Most often, an ectopic pregnancy is diagnosed already when it is interrupted – a picture arises that doctors call an “acute abdomen”: sharp abdominal pain, weakness, sticky cold sweat, decreased blood pressure, nausea, and so on. In this case, immediate medical attention is needed. This is a surgical treatment, ideally endoscopic, when instruments are inserted through a small incision or puncture. The goal is to remove inflamed and destroyed tissue and save a woman with minimal health consequences.
How to get over it
“It was emotionally difficult, also due to the lack of knowledge. Earlier, an ectopic pregnancy seemed like something rare, distant and abstractly scary – although statistically this happens not so rarely and, probably, it happened to someone from my acquaintances. After the diagnosis, I constantly read forums on this topic, watched how the hCG level of anonymous users changed . The most difficult thing is that I could not feel sadness from the loss of pregnancy, because everything was obscured by fear for my health. And when once a week I was told the good news that the medicine had worked, I returned home in tears, because for several hours the fear went away and one could just feel the pain of loss, ” says Yulia.
WHO notes that the loss of a child during pregnancy remains a taboo subject, with which is associated with blame or shame, and many survivors of her women do not have any proper assistance or proper respect. In Russia, support for parents who have experienced the loss of a small child or termination of pregnancy, including early pregnancy, is provided by the Light in Hands charitable foundation . In English, information on ectopic pregnancy can be found, for example, on the website of the British Foundation , which deals exclusively with this issue.

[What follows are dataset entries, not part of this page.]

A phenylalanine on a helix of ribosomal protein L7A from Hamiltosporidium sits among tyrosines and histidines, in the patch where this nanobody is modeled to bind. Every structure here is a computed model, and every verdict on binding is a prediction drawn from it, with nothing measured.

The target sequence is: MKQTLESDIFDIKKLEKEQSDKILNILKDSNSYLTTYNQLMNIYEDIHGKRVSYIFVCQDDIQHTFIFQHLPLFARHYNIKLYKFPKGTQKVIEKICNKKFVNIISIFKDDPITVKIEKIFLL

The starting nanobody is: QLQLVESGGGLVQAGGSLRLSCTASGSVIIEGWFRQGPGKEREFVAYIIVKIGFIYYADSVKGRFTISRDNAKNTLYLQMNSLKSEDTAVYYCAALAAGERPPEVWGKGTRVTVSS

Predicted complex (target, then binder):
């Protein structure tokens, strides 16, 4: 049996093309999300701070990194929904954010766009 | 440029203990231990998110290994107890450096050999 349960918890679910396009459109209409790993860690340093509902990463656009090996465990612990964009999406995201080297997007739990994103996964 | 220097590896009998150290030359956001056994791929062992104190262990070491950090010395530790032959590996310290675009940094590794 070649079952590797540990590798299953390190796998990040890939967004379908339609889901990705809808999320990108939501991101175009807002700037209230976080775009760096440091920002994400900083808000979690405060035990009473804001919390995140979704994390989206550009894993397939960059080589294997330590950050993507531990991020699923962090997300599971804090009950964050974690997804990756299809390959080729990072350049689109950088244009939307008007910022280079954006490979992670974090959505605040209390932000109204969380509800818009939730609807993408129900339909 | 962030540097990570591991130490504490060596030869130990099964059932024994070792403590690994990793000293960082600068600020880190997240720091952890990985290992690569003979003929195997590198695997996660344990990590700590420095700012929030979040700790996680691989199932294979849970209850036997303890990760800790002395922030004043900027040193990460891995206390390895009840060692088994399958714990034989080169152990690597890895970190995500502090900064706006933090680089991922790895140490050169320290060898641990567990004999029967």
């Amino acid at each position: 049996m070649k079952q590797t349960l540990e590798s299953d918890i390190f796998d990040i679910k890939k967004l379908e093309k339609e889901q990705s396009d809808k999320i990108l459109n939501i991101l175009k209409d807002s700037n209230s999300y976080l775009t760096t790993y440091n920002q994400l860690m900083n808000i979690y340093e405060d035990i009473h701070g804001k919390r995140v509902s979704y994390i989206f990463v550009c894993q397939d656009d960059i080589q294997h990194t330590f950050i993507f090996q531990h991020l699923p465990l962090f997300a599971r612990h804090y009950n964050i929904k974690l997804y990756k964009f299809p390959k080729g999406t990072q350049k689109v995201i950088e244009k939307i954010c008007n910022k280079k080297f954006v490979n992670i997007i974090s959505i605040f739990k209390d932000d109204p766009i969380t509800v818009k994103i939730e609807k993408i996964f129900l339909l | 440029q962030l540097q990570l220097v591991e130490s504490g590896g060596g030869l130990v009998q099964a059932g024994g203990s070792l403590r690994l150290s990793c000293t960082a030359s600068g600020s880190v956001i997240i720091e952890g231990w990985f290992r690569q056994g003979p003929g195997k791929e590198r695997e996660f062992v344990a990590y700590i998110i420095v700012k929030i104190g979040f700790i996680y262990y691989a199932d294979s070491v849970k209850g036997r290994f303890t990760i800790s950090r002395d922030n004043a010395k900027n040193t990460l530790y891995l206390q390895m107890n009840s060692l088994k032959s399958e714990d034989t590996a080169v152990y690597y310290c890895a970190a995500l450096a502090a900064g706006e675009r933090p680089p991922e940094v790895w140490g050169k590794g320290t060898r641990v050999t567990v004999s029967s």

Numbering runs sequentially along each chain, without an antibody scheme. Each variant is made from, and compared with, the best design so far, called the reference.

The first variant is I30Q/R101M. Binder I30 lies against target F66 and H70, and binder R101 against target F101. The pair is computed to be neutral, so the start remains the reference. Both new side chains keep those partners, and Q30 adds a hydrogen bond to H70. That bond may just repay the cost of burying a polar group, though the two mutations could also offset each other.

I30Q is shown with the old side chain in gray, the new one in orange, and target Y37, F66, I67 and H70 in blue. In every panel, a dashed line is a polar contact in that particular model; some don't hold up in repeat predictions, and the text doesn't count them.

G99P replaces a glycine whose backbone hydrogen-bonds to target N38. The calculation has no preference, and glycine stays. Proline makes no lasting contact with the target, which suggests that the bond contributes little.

There are also recommendations for those who are faced with an ectopic pregnancy: it is important to remember that this is not your fault and that there was nothing you could do to change the situation. You can feel fear, sadness, anger – and it’s important to give yourself time to experience those feelings. There is no need to blame yourself or the doctors – in this situation it is impossible to save a pregnancy. In some cases, post-traumatic stress or depression develops after termination of pregnancy, and then it is important to contact a specialist in time for help. It is worth discussing the situation with your partner and other family members, making it clear what kind of support you need the most – perhaps they will try to distract or amuse you with the best intentions when you just want to be heard.